Start of Block

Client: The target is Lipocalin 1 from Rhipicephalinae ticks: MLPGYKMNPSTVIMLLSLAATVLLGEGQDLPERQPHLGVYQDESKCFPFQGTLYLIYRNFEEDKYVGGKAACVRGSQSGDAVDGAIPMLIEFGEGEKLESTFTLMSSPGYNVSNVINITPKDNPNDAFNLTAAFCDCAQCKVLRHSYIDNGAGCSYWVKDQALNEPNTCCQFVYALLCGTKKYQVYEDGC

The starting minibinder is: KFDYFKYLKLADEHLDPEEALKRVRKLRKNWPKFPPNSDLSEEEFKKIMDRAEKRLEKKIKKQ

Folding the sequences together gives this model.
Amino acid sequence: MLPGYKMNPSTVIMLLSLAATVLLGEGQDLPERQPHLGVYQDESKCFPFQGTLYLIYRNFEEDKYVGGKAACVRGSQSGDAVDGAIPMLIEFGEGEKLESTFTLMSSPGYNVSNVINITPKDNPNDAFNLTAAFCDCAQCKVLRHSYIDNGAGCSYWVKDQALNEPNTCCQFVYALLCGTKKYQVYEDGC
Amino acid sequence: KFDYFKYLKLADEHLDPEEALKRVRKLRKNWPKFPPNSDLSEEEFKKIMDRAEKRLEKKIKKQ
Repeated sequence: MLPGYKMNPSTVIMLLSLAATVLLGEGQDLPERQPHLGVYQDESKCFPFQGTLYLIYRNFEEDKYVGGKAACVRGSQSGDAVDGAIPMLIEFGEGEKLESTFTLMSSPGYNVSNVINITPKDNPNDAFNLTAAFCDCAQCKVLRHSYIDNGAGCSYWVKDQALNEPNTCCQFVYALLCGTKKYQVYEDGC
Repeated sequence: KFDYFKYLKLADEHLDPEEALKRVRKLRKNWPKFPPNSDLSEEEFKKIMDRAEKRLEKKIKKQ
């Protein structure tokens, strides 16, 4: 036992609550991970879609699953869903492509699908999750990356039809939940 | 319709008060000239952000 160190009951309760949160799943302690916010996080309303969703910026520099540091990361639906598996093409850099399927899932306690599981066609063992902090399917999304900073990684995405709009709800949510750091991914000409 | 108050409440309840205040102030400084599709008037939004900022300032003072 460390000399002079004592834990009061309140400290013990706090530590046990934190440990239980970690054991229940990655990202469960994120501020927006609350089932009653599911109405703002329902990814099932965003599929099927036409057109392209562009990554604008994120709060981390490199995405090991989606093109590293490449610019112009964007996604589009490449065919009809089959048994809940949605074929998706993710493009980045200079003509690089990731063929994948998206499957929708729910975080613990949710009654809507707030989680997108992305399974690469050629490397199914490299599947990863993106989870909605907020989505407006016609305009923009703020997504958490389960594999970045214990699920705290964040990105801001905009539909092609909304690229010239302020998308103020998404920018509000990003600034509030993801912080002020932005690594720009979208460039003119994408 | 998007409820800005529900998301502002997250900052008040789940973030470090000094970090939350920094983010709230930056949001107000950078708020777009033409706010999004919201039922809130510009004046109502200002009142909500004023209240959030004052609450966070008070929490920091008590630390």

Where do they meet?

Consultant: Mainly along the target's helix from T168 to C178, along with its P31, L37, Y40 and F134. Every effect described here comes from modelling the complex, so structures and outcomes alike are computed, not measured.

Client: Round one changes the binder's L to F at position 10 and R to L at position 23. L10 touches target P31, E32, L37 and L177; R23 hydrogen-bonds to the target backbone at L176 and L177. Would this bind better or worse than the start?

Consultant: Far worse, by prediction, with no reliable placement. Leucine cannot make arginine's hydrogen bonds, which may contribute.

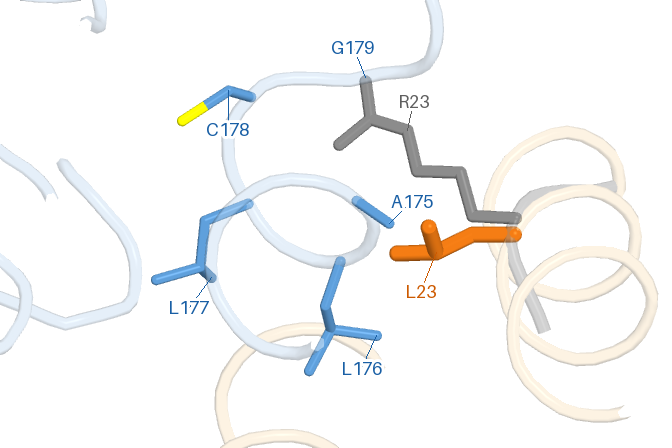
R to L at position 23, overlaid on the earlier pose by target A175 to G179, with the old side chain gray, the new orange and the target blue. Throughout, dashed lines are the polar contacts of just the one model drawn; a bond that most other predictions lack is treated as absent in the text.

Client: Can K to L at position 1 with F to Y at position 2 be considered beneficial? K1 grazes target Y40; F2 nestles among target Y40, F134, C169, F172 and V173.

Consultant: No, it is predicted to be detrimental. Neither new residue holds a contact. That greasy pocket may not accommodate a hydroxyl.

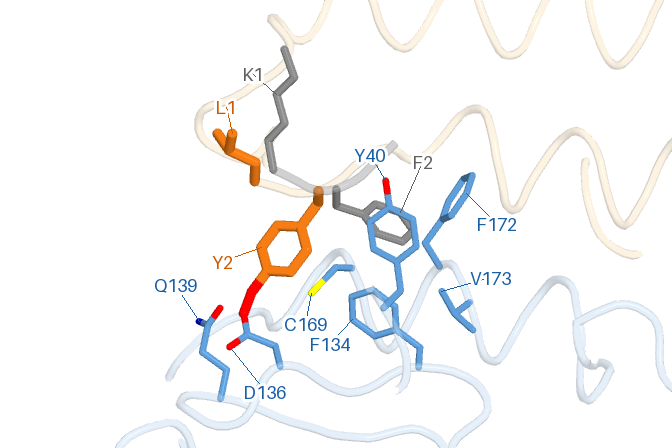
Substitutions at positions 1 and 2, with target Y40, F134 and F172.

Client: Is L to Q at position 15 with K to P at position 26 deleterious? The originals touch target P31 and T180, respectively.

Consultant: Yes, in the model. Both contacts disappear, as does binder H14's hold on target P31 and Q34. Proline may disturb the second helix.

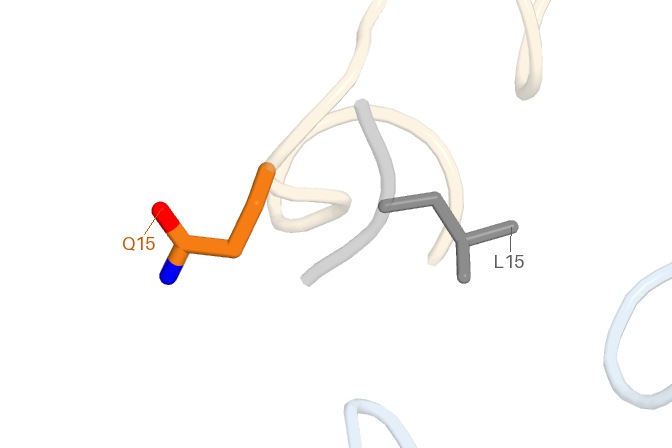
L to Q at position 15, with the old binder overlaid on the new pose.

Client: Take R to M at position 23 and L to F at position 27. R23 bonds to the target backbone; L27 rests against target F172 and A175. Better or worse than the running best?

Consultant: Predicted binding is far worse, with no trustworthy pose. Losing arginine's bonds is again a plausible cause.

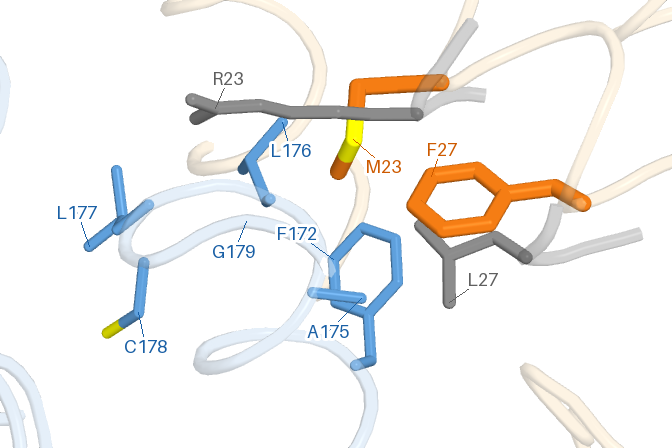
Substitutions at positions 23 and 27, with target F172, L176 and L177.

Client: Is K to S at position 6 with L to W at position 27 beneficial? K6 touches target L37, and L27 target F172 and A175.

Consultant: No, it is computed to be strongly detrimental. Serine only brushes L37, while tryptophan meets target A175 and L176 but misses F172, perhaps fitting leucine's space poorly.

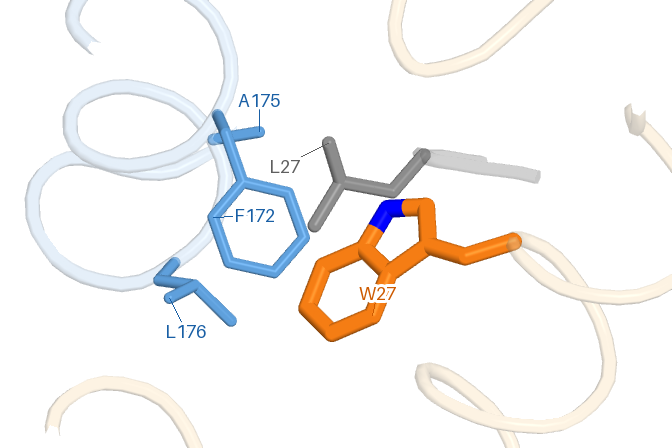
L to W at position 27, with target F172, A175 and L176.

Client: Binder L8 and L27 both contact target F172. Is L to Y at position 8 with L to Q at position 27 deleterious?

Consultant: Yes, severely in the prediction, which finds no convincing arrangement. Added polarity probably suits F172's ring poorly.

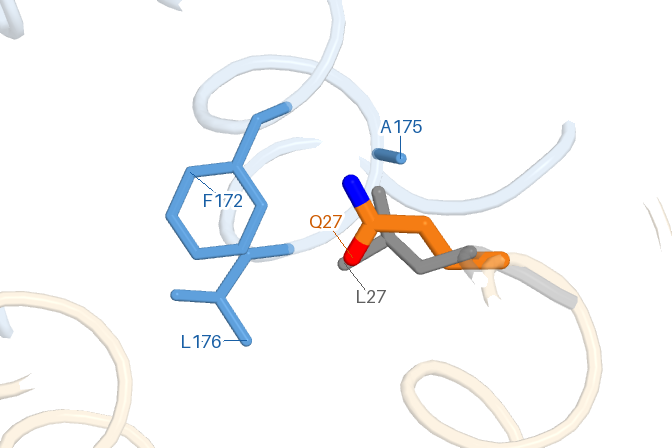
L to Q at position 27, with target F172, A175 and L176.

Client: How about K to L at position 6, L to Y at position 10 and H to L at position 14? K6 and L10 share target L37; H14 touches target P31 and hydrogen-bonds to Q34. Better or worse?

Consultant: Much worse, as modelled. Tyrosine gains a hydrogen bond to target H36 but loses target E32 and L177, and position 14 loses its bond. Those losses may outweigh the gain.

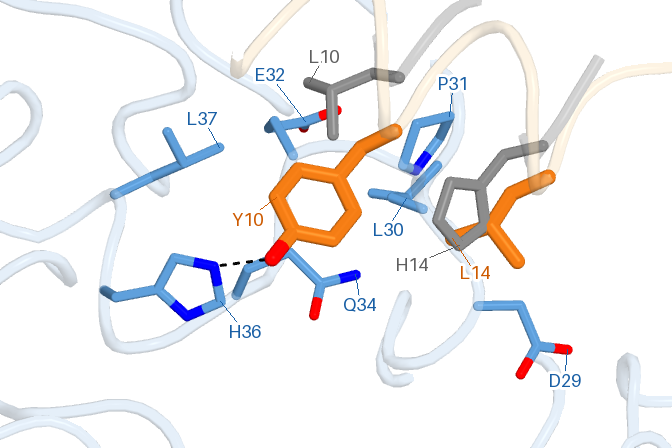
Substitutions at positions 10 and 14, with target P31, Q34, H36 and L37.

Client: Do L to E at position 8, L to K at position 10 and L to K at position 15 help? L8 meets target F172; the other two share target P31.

End of Block

In the listing above, find the line containing "Consultant: Far worse, by" and the line containing "Consultant: Yes, in". Reproduce those lines and all between them exactly, with no pictures and nothing more.

Consultant: Far worse, by prediction, with no reliable placement. Leucine cannot make arginine's hydrogen bonds, which may contribute.

R to L at position 23, overlaid on the earlier pose by target A175 to G179, with the old side chain gray, the new orange and the target blue. Throughout, dashed lines are the polar contacts of just the one model drawn; a bond that most other predictions lack is treated as absent in the text.

Client: Can K to L at position 1 with F to Y at position 2 be considered beneficial? K1 grazes target Y40; F2 nestles among target Y40, F134, C169, F172 and V173.

Consultant: No, it is predicted to be detrimental. Neither new residue holds a contact. That greasy pocket may not accommodate a hydroxyl.

Substitutions at positions 1 and 2, with target Y40, F134 and F172.

Client: Is L to Q at position 15 with K to P at position 26 deleterious? The originals touch target P31 and T180, respectively.

Consultant: Yes, in the model. Both contacts disappear, as does binder H14's hold on target P31 and Q34. Proline may disturb the second helix.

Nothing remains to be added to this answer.